Filmed live at the La Brea Stage in Hollywood in six takes, 13 hours of footage taken from five cameras were cut down to a little under six minutes, which was then converted into handdrawn animation, one frame at the time, by 12 people over six months. This particular combination of rotoscoping and pencil test, originally developed for Ralph Bakshi's American Pop, was considered innovative at the time, and assisted in winning Lyon Lamb a 1980 Academy Award for Scientific and Technical Achievement.

The film's production team consisted of a wide range of industry professionals which includes:
- David Silverman: David was the first animator on The Simpsons, working with Klasky-Csupo on Simpsons interstitials for The Tracey Ullman Show, later to produce The Simpsons, The Wild Thornberrys and Monsters, Inc.
- Keith Newton (rotoscope and character design): Keith went on to greater heights with Disney Animation doing backgrounds and character design for Pocahontas.
- Micheal Cressey (inker): Micheal went into a distinguished career of children's book publishing, writing 8 books and receiving the coveted Caldecott Award twice, among numerous others.
- Garrett Smith (live action camera): Garrett moved into an illustrious career at Paramount Studios and became an integral part in the development of HD with Texas Instruments.
- Gary Beydler (live action camera): Gary was an esteemed film maker, photographer and fine artist with works in the MMA and Moca, and a Newsweek cover article.
- Donna Marie Gordon (dancer/model): Donna became a choreographic trainer for Las Vegas chorus girls for 18 years.
- Ray Roberts extended his fine art talents and today is a renowned Plein Air painter and multiple award winner for his depictions of the Southwest.
- Garrett Smith served as vice president, production technology and digital mastering operations at Paramount Pictures. He was actively involved in the development of DVD, HDTV and a member of Digital Cinema Initiatives. Today, Smith is a member of the Academy of Motion Picture Arts and Sciences, and serves on the Science and Technology Council as Co-Chair of the Next Generation Technology Project.

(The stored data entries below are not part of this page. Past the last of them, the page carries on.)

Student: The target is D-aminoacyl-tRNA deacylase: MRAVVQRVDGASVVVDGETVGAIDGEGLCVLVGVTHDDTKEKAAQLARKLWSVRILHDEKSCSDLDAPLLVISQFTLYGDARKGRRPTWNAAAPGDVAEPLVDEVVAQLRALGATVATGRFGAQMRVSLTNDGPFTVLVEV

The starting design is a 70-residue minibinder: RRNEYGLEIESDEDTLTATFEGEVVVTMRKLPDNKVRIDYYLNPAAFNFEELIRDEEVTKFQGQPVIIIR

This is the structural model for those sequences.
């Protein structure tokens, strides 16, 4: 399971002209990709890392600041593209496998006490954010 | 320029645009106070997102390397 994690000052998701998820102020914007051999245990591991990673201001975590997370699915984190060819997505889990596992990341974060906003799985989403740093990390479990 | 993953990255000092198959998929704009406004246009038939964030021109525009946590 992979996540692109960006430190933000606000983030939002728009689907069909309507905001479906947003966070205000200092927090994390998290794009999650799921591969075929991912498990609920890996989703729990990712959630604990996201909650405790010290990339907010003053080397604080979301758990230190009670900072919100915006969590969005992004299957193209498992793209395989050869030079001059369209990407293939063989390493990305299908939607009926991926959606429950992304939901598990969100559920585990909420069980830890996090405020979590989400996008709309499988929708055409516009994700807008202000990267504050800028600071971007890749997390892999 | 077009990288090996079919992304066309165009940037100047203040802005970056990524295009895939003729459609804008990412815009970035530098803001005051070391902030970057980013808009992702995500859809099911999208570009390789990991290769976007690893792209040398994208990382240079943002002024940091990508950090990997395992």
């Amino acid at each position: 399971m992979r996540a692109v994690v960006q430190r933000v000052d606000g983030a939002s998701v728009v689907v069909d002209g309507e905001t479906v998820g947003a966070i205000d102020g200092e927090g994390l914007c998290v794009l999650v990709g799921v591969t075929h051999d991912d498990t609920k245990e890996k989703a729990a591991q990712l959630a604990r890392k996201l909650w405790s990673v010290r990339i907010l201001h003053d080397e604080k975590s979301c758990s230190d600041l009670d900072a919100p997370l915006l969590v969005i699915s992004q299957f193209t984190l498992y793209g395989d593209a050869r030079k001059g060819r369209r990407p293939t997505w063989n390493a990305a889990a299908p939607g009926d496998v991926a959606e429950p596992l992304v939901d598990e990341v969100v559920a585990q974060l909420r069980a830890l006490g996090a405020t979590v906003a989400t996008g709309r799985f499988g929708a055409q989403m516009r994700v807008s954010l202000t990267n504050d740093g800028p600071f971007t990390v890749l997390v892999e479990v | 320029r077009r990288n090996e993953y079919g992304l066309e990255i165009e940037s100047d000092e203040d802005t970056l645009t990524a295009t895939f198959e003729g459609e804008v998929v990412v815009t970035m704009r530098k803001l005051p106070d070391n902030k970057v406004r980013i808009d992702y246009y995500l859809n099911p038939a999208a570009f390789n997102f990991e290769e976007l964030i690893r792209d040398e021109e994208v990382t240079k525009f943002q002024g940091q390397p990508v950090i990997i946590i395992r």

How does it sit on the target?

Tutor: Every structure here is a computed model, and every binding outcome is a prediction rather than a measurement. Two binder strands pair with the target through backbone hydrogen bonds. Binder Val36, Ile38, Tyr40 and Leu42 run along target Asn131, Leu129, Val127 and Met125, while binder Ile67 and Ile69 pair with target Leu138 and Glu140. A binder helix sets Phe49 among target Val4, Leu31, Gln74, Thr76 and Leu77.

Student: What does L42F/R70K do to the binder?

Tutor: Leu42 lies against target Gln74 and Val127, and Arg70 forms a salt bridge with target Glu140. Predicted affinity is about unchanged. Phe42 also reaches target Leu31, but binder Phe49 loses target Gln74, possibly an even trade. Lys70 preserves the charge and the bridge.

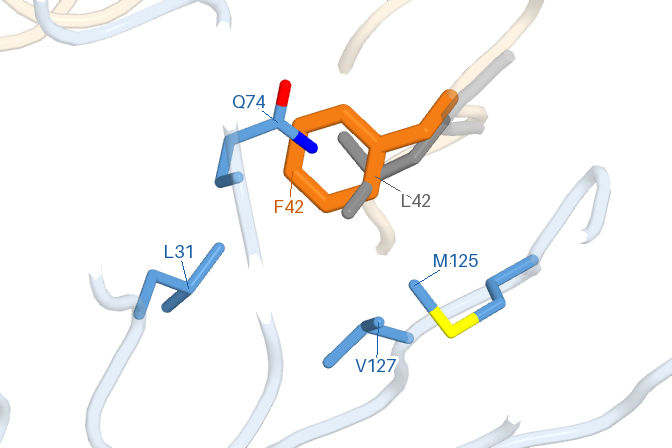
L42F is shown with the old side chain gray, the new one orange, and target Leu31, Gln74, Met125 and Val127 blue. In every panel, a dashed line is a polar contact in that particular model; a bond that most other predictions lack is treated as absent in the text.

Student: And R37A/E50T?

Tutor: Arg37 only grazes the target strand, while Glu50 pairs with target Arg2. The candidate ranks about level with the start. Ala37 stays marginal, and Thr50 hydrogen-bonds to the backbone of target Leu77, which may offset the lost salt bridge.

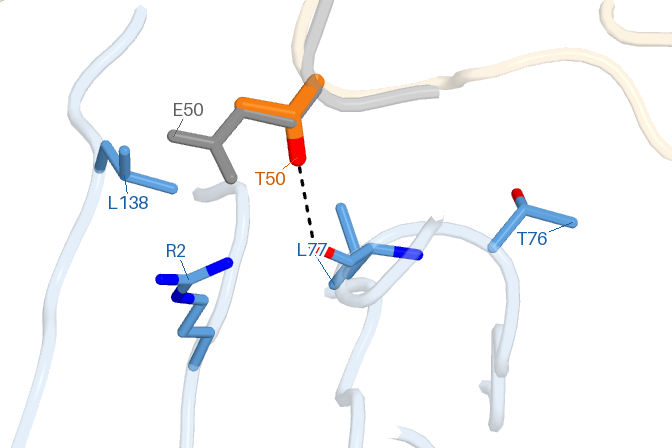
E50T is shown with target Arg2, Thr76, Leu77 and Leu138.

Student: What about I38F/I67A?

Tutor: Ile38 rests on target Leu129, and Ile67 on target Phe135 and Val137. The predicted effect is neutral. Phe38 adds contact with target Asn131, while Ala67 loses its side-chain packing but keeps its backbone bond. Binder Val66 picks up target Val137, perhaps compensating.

- John Lamb received an Emmy® (2024) and Academy Award® (1979) for co-inventing the Video Animation System (VAS). Lamb also developed and manufactured the first video rotoscope system in 1979. Continuously working in the graphic arts and animation, Lamb recently published a children's book, "The Varmits", which shows children the importance of kindness and friendship.

Recently, a cel from Tom Waits for No One became part of the Tom Waits permanent exhibit at the Rock and Roll Hall of Fame in Cleveland, Ohio.